_TASK BRIEF_
Show every line of the material that follows in which the word "loosens" occurs.

- Opening Delimiter -

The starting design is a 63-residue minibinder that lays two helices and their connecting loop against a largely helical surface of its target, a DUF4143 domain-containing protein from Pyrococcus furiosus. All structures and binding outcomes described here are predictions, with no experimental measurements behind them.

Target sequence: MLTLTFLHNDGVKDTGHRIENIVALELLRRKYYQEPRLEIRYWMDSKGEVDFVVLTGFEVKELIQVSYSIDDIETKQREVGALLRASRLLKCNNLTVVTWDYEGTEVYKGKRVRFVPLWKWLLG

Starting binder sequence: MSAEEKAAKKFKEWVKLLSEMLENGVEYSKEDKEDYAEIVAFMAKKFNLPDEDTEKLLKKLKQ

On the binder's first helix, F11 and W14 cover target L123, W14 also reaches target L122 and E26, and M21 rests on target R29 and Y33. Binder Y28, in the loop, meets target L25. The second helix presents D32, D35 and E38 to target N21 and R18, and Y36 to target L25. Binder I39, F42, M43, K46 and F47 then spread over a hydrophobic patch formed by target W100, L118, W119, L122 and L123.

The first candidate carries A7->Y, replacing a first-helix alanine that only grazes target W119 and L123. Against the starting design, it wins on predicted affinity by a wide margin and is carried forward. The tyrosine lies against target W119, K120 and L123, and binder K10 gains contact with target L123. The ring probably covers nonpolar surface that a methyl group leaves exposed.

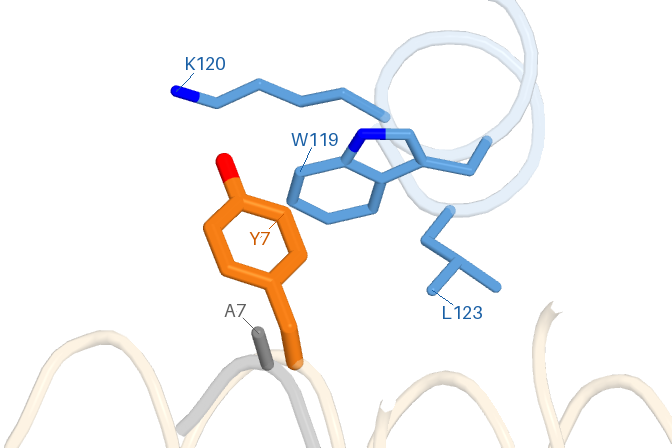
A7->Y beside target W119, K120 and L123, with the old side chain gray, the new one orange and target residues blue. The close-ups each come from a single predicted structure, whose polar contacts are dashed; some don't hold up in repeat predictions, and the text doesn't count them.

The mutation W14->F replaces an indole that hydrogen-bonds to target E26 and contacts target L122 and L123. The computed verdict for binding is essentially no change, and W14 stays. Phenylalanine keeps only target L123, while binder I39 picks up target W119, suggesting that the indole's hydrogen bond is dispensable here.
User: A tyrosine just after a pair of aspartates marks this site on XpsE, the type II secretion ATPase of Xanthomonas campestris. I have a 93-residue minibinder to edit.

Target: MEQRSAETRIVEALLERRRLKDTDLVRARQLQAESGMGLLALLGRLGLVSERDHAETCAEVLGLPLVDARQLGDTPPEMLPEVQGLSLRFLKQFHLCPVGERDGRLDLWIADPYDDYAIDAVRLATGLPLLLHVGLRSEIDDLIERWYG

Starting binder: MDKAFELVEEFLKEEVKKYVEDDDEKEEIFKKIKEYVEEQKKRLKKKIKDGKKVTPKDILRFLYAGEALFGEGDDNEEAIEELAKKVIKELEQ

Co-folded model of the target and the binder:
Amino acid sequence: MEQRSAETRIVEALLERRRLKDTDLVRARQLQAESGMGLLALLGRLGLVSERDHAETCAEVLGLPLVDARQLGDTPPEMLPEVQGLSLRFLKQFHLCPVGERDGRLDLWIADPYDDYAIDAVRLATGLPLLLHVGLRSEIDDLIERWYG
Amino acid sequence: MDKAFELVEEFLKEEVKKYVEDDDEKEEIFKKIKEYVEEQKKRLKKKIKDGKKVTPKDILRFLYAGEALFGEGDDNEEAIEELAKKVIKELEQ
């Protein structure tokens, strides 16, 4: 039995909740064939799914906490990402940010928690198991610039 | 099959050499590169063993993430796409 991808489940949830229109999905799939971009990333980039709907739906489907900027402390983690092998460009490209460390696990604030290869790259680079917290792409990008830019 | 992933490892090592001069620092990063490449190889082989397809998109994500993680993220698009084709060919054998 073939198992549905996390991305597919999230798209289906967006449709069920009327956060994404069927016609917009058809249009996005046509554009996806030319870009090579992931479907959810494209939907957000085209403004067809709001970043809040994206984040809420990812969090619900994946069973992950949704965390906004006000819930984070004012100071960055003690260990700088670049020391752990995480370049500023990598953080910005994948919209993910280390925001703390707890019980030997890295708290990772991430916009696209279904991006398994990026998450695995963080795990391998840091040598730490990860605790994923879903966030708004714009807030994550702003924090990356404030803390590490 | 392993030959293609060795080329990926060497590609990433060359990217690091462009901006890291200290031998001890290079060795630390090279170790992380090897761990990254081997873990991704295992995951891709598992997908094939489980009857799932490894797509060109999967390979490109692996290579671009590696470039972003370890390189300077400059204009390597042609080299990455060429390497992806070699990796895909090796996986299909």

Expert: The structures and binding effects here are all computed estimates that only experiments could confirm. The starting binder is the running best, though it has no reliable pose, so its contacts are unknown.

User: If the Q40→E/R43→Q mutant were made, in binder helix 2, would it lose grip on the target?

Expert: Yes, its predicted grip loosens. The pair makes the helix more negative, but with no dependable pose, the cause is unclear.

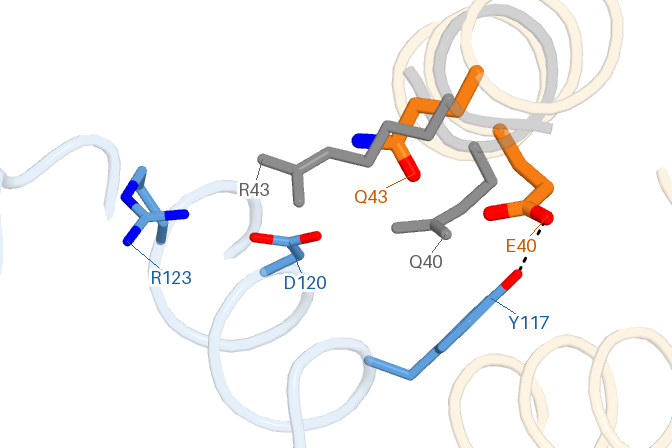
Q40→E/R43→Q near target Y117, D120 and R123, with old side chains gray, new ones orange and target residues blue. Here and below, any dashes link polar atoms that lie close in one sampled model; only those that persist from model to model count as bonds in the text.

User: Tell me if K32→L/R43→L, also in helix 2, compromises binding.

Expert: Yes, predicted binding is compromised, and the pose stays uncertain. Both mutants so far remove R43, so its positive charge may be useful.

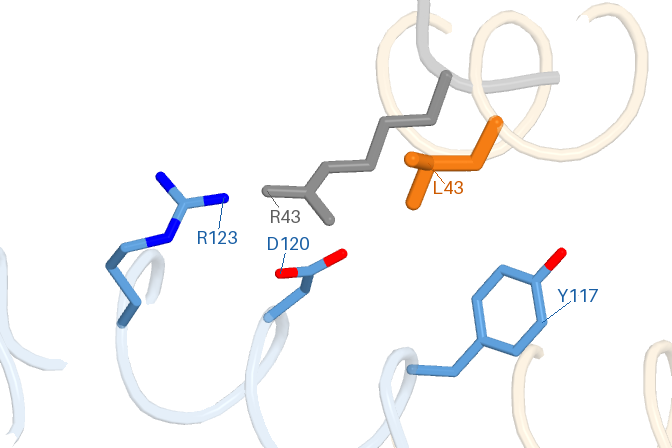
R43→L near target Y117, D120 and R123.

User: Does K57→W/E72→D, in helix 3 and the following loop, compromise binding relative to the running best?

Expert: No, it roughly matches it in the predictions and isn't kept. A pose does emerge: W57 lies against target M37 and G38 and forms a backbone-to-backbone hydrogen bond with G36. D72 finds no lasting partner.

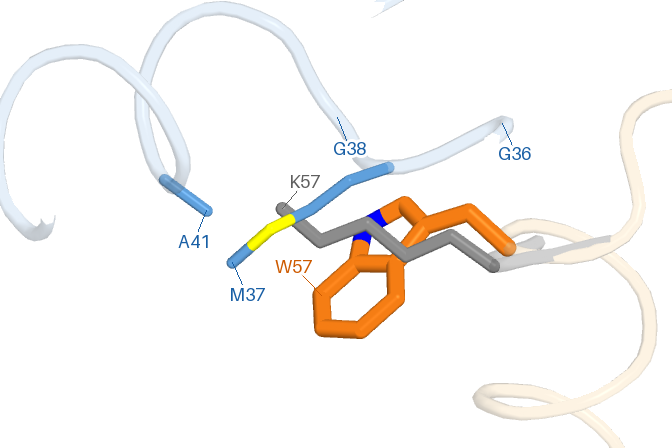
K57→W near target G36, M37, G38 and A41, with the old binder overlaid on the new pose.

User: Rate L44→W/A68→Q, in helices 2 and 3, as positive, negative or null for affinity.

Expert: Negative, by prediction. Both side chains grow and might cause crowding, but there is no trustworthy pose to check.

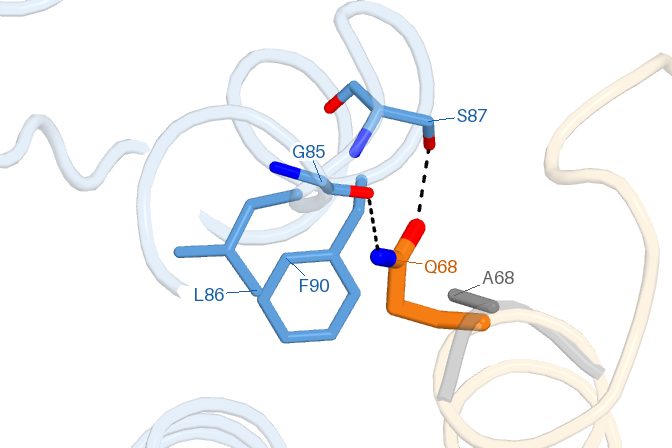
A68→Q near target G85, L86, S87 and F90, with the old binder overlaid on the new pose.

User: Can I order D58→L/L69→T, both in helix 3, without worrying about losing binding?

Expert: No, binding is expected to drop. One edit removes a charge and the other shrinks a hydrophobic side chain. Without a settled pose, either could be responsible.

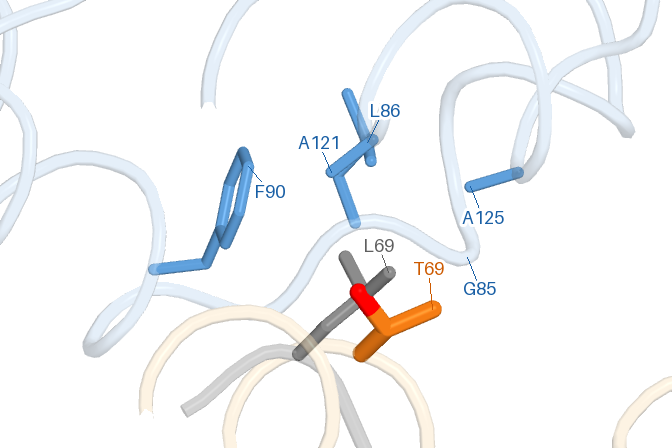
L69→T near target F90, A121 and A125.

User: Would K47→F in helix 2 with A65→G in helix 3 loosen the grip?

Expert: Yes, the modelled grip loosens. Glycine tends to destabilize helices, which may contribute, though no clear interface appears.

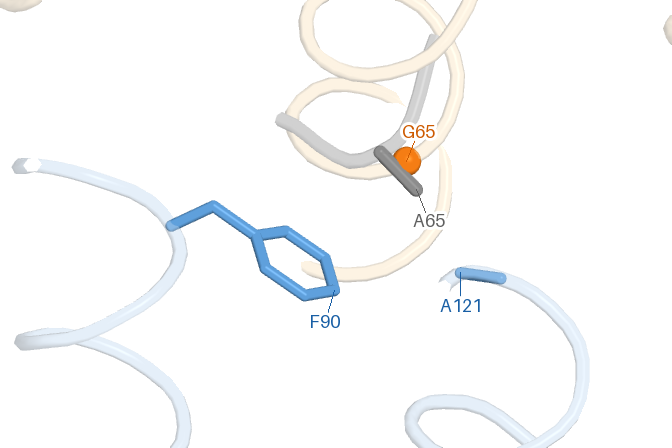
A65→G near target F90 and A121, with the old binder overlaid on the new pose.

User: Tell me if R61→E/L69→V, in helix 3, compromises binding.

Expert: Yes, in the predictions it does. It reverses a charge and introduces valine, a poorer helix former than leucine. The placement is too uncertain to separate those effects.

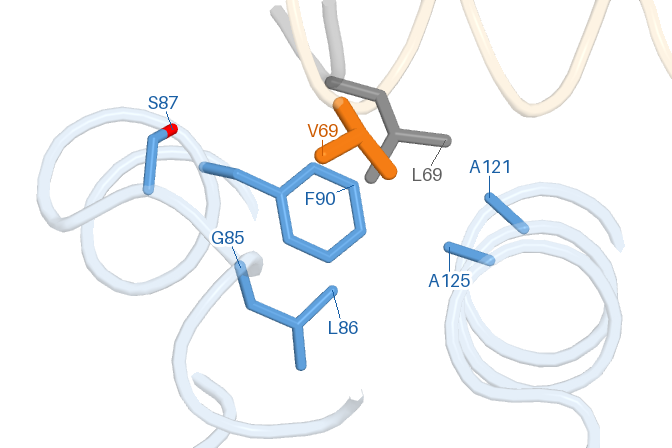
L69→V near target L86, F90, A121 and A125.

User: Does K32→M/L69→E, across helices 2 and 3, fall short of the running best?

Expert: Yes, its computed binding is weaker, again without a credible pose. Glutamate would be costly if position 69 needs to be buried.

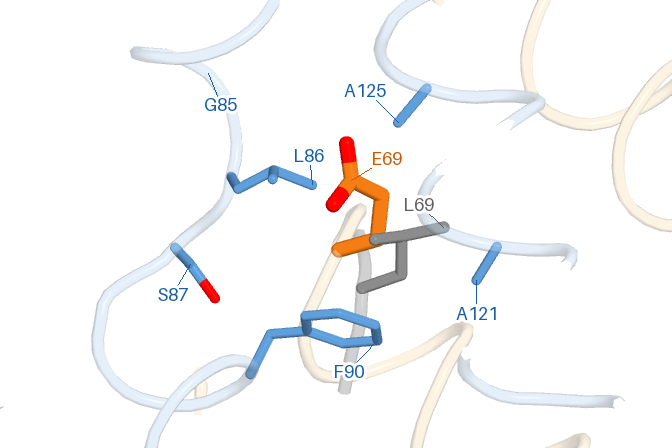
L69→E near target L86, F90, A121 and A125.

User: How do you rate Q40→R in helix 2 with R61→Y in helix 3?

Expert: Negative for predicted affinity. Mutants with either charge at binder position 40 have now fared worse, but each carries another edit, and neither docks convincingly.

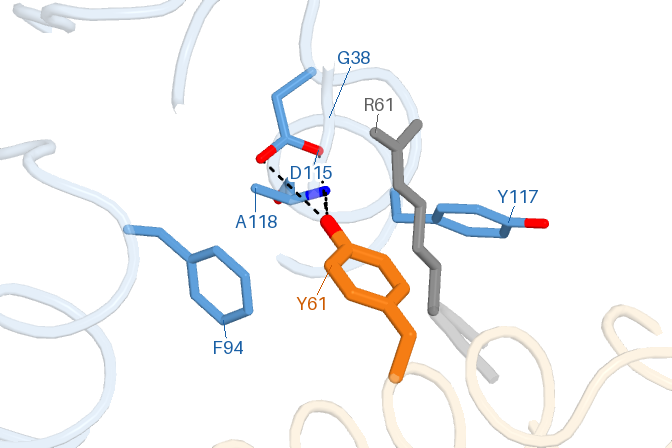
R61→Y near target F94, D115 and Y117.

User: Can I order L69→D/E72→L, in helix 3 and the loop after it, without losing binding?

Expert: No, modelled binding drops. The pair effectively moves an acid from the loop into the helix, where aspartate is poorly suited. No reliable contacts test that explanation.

- Closing Delimiter -

_EXERCISE SOLUTION_
Expert: Yes, its predicted grip loosens. The pair makes the helix more negative, but with no dependable pose, the cause is unclear.
Expert: Yes, the modelled grip loosens. Glycine tends to destabilize helices, which may contribute, though no clear interface appears.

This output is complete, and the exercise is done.